Faithful or effective?

As a Christian, I believe that God has a concern for what is happening in our world. I do not think that God sits idly by watching the world’s event unfold, but has/is/will be active in history. A common theological term that is once again growing in popularity is the notion of God’s “kingdom.” Howard Snyder defines kingdom simply as “the reign of God” and the goal for Christians is to grasp “how God’s saving work in the world may be understood and experienced.” Recently, I have been considering how I perceive God’s reign in our world. Is it represented by the church? Does humanity in general represent aspects of God’s kingdom? Perhaps political structures or even specific societies represent the reign of God? And what is the Christian responsibility in participating in God’s reign? What I do know, however, is that our finite understanding of what (if anything at all for some???) God is doing in the world is a difficult concept to comprehend.

In my wondering about this topic I have come across a concept that has been especially helpful to me. I have called it the “faithfulness principle.” When considering how we comprehend God’s reign in the world, the key is not to conceive of a detailed approach to exactly how, where, what, (etc…) the kingdom of God can be understood in the grand scheme of history and the world, but to be faithful in what we know God is doing. Faithfulness, not effectiveness, then becomes our measuring stick to participating in God’s kingdom. After all, it is God’s kingdom, not ours (Hence, “your kingdom come, your will be done”).
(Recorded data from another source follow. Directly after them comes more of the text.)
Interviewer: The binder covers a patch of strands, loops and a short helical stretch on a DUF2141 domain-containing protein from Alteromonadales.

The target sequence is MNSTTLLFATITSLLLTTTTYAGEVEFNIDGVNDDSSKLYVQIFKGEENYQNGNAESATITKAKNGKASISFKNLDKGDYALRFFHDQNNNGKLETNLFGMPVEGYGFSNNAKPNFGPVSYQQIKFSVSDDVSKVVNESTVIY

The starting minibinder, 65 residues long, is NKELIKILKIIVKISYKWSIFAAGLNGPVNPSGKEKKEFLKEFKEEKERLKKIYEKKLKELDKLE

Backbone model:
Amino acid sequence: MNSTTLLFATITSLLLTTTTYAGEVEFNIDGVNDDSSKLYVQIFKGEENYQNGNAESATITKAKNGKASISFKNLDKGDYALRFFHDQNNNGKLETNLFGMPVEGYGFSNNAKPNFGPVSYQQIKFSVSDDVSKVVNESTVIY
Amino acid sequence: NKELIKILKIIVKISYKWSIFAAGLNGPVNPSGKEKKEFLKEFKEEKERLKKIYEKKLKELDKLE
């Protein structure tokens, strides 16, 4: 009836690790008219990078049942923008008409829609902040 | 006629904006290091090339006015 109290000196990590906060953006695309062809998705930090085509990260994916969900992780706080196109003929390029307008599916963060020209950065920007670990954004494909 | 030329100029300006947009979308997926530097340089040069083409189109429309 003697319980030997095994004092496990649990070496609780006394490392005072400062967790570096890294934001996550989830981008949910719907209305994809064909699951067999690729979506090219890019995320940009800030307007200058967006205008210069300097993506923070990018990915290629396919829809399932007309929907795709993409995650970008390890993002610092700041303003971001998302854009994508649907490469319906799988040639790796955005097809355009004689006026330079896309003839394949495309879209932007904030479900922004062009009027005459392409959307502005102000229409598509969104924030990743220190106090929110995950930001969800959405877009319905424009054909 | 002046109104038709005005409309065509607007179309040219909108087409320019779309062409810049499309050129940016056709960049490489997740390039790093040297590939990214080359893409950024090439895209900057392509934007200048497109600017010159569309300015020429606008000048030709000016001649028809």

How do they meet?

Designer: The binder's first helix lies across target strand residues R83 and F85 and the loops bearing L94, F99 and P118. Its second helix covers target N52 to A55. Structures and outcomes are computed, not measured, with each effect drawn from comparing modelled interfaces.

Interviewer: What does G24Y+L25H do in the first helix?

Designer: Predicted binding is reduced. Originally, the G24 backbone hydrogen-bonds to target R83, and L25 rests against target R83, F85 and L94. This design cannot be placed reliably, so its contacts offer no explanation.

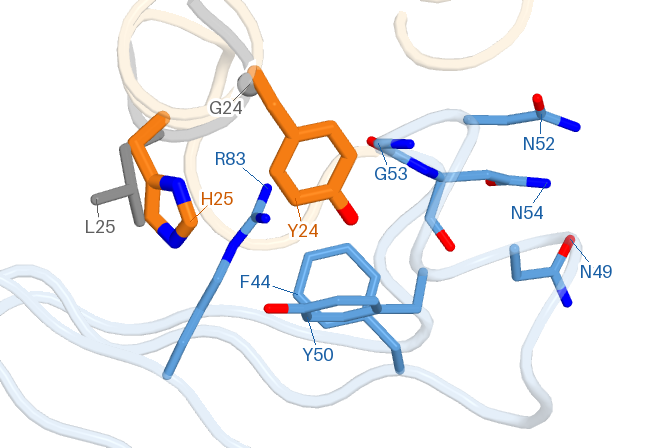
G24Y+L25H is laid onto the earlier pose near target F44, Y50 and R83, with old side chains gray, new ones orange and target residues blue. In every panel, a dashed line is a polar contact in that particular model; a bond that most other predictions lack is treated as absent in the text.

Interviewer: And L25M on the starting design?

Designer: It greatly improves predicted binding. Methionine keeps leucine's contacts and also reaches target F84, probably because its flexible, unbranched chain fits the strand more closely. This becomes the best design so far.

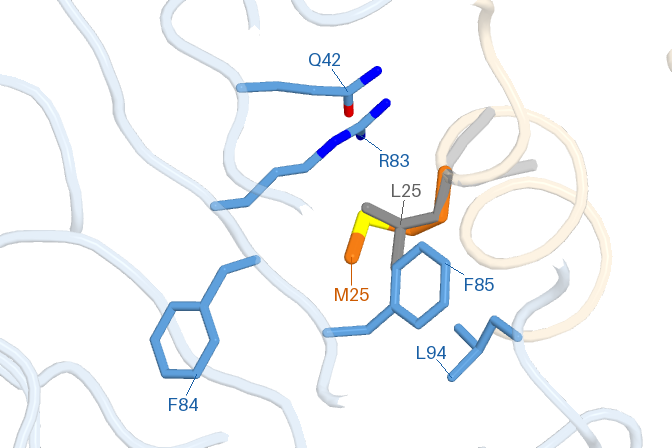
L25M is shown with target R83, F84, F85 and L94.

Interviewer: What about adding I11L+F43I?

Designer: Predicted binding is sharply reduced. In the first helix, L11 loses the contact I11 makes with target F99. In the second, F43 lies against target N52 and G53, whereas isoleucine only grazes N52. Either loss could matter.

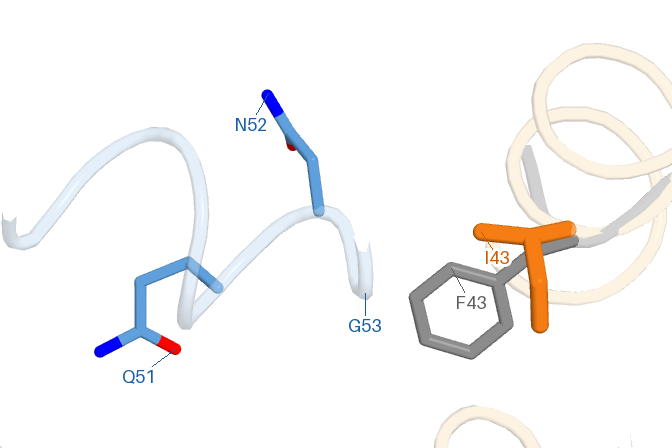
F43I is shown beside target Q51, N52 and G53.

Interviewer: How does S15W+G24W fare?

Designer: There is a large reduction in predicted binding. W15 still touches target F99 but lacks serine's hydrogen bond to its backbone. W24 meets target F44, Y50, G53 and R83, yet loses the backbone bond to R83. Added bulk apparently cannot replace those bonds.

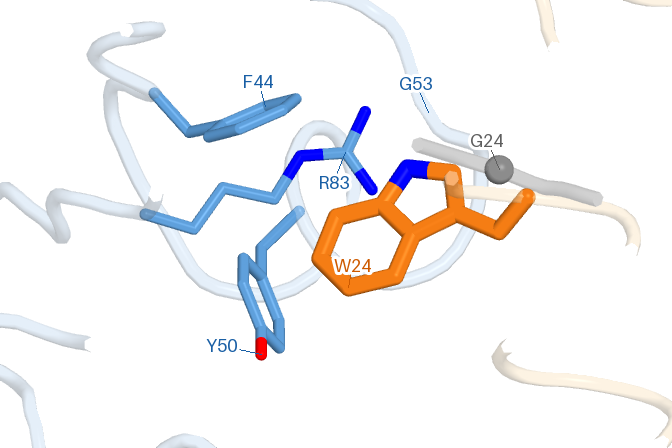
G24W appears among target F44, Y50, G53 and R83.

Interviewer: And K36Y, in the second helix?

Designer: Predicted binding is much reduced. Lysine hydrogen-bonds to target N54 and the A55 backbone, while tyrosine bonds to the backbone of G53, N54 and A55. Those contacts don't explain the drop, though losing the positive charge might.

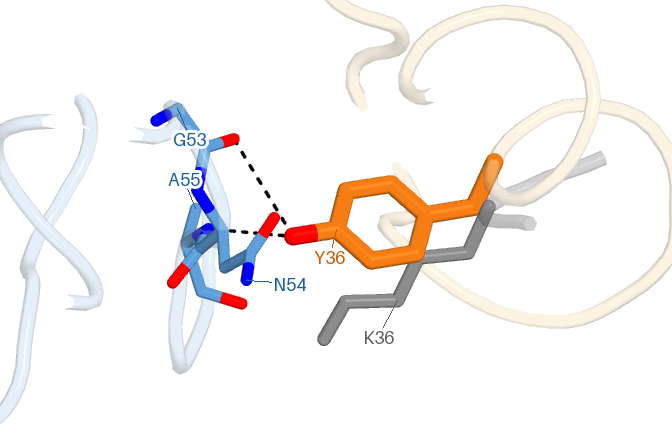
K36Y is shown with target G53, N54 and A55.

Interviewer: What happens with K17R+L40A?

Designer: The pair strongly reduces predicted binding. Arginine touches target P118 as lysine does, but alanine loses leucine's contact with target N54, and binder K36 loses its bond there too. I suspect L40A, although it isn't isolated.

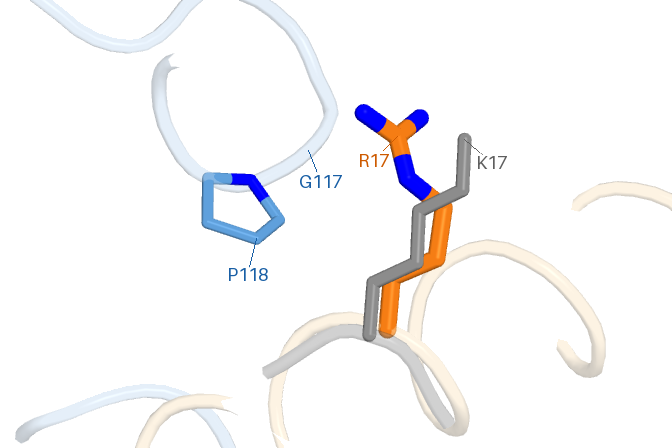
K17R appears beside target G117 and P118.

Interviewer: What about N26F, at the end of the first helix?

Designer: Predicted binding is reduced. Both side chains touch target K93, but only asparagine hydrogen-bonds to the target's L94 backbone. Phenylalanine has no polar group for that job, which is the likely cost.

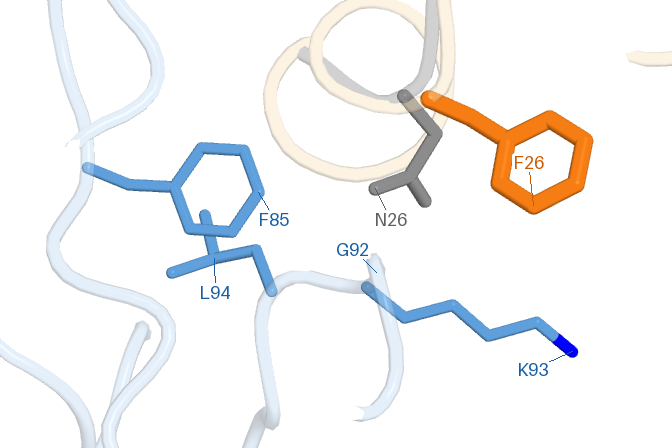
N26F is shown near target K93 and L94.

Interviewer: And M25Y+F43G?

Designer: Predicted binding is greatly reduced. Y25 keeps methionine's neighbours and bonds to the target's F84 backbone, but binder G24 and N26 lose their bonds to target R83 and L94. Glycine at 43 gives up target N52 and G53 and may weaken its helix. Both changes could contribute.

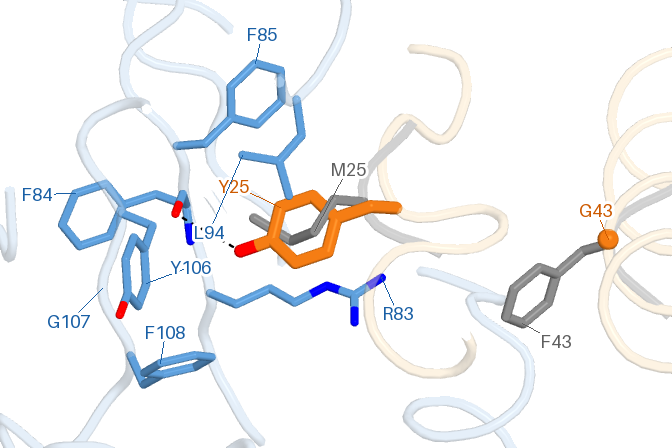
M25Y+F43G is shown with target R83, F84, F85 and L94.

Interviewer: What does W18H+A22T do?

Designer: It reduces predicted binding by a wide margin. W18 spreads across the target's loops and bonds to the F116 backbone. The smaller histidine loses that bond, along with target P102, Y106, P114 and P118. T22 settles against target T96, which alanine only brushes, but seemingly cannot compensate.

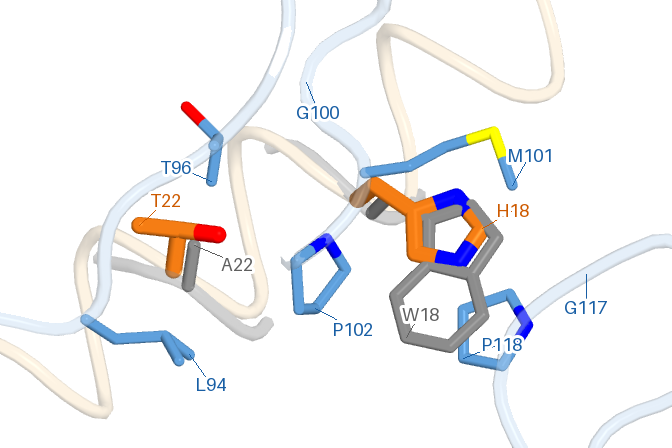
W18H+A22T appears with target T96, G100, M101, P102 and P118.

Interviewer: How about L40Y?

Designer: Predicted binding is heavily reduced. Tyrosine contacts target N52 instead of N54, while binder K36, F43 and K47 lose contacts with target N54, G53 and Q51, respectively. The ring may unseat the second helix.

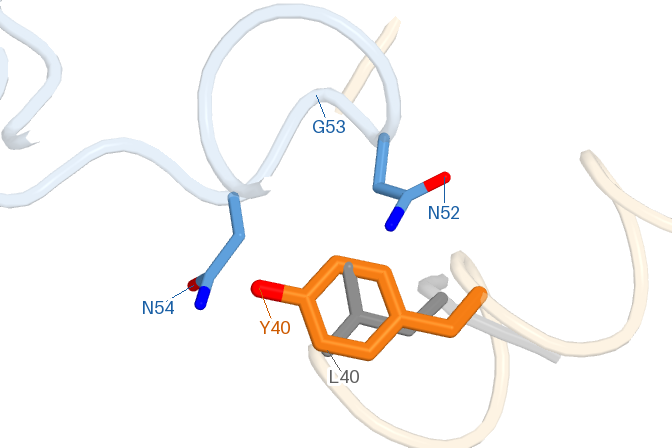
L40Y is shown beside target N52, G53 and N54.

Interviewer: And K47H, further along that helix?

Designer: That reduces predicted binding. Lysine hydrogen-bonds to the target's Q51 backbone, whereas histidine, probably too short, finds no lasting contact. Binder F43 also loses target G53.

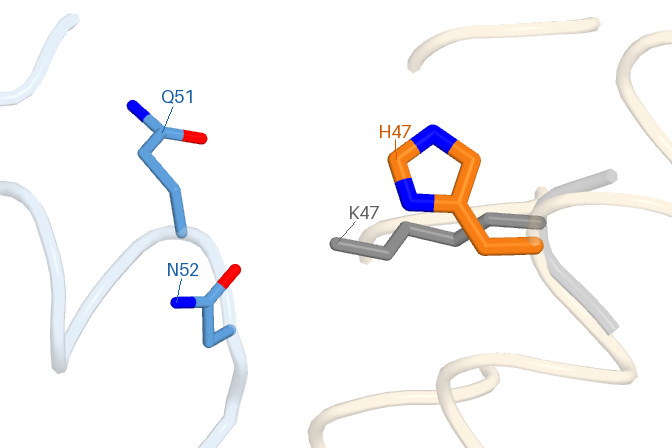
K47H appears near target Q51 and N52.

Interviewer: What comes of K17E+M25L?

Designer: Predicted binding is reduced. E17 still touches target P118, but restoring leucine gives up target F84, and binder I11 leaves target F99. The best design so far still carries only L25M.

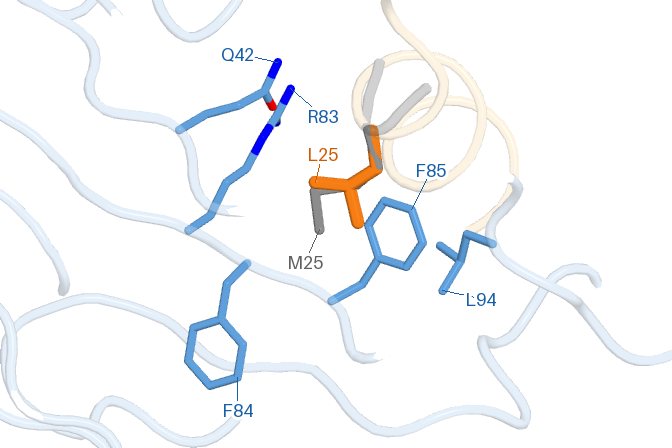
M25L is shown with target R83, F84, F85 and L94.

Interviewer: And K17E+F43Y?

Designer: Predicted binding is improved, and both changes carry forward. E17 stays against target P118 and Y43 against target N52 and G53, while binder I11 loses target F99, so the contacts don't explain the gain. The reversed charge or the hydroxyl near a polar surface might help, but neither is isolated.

This is especially refreshing in our present age where effectiveness in all areas of society, particularly the church often trumps faithfulness. The result is church practices and individual Christian expressions that simply emulate the surrounding culture. Many confuse effectiveness, church attendance perhaps, with faithfulness.
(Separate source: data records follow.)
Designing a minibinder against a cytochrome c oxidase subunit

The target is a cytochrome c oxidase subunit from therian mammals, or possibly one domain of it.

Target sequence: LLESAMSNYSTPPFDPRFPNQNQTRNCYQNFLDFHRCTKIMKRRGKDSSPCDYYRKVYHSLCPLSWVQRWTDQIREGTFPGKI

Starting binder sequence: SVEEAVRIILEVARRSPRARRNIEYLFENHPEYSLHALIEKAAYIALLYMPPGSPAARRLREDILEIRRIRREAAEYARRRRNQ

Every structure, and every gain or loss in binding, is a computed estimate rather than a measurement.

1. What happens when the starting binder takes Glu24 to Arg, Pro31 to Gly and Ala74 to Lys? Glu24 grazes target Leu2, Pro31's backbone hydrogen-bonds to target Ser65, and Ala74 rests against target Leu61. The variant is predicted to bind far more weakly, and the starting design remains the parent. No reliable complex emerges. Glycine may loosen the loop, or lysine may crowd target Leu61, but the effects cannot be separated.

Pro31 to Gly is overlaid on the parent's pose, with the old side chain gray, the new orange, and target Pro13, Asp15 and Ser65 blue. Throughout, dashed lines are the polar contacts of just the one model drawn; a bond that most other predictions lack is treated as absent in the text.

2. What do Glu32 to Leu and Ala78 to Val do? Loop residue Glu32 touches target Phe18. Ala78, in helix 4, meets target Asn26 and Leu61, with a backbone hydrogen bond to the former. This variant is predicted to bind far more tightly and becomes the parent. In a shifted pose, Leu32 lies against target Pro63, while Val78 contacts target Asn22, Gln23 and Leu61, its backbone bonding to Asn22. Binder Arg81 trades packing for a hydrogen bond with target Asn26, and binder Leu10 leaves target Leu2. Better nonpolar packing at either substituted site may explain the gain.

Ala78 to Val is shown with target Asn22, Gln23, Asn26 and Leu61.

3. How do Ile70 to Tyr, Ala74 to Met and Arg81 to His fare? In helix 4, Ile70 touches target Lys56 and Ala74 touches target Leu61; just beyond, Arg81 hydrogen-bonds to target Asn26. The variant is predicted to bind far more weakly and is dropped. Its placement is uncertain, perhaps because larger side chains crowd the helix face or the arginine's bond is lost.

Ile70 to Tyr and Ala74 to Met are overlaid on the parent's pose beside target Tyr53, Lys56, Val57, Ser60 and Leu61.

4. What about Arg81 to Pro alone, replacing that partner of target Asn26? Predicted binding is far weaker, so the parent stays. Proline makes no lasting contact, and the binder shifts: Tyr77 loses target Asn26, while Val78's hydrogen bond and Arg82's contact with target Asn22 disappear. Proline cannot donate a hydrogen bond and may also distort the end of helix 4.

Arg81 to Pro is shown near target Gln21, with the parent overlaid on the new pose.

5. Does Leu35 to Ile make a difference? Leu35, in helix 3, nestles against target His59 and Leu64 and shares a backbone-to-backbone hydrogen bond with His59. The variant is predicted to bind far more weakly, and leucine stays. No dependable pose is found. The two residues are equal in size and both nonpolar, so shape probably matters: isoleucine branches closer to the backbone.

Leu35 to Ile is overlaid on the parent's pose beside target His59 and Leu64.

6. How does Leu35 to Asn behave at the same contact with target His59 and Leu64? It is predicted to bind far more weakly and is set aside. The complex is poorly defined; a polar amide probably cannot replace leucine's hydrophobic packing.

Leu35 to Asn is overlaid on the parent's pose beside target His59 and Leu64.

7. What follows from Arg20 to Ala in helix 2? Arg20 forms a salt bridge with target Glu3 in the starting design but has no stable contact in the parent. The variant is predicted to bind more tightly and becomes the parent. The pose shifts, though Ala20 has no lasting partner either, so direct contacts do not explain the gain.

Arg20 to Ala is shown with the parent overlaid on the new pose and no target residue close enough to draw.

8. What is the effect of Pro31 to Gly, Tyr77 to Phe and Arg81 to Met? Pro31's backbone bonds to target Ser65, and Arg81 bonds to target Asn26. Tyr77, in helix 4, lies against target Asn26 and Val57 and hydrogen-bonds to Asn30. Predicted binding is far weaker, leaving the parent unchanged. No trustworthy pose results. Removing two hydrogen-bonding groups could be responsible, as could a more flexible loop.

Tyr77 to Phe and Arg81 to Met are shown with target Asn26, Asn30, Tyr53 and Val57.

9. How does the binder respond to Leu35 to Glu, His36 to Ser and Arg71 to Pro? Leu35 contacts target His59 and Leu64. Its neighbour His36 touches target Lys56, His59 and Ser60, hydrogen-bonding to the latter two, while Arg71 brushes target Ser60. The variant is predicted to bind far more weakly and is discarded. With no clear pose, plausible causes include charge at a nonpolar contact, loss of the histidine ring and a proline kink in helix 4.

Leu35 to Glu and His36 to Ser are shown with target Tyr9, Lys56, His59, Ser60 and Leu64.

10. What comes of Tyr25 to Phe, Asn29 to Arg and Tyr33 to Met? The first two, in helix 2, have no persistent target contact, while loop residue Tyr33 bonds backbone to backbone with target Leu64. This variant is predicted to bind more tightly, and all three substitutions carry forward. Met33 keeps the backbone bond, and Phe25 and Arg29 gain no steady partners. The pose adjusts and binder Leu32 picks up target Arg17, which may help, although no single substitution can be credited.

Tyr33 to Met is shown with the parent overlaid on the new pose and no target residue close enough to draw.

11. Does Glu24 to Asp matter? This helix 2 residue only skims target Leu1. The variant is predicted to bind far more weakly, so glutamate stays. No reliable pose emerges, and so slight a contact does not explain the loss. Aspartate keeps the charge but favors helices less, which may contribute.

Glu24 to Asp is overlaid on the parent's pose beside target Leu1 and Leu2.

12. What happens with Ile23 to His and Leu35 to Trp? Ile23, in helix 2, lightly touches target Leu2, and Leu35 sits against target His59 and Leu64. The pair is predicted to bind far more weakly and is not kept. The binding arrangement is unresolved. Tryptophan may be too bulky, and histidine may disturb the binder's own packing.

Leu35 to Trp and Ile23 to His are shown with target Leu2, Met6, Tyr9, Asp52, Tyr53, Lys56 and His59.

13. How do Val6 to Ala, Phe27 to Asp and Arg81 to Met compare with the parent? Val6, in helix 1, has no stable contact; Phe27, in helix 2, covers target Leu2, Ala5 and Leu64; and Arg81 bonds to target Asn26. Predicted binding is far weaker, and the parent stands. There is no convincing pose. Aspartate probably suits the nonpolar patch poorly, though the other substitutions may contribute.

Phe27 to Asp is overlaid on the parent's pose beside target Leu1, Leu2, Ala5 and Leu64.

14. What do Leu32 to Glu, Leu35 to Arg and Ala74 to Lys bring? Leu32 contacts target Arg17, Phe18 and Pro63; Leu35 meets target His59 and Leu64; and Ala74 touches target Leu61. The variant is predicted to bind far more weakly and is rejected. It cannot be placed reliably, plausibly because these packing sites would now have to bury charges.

I am encouraged by this approach to understanding God’s reign in the world because while it ups the ante in terms of calling for truly faithful disciples, it also places the authority of the kingdom and the church back into proper hands; namely, God’s.

The implications for this type of church are hard to determine. The reality is that churches that place faithfulness before effectiveness may in fact decrease in size. What does this say about our contemporary concern for numbers and church growth? It may also mean that certain issues in society may lead to persecution of the church and limited freedoms that we have once taken for granted. It’s hard to know… But what I do know is that God is at work in our world and the fundamental Christian responsibility is faithfulness, even at the expense of what some consider effectiveness.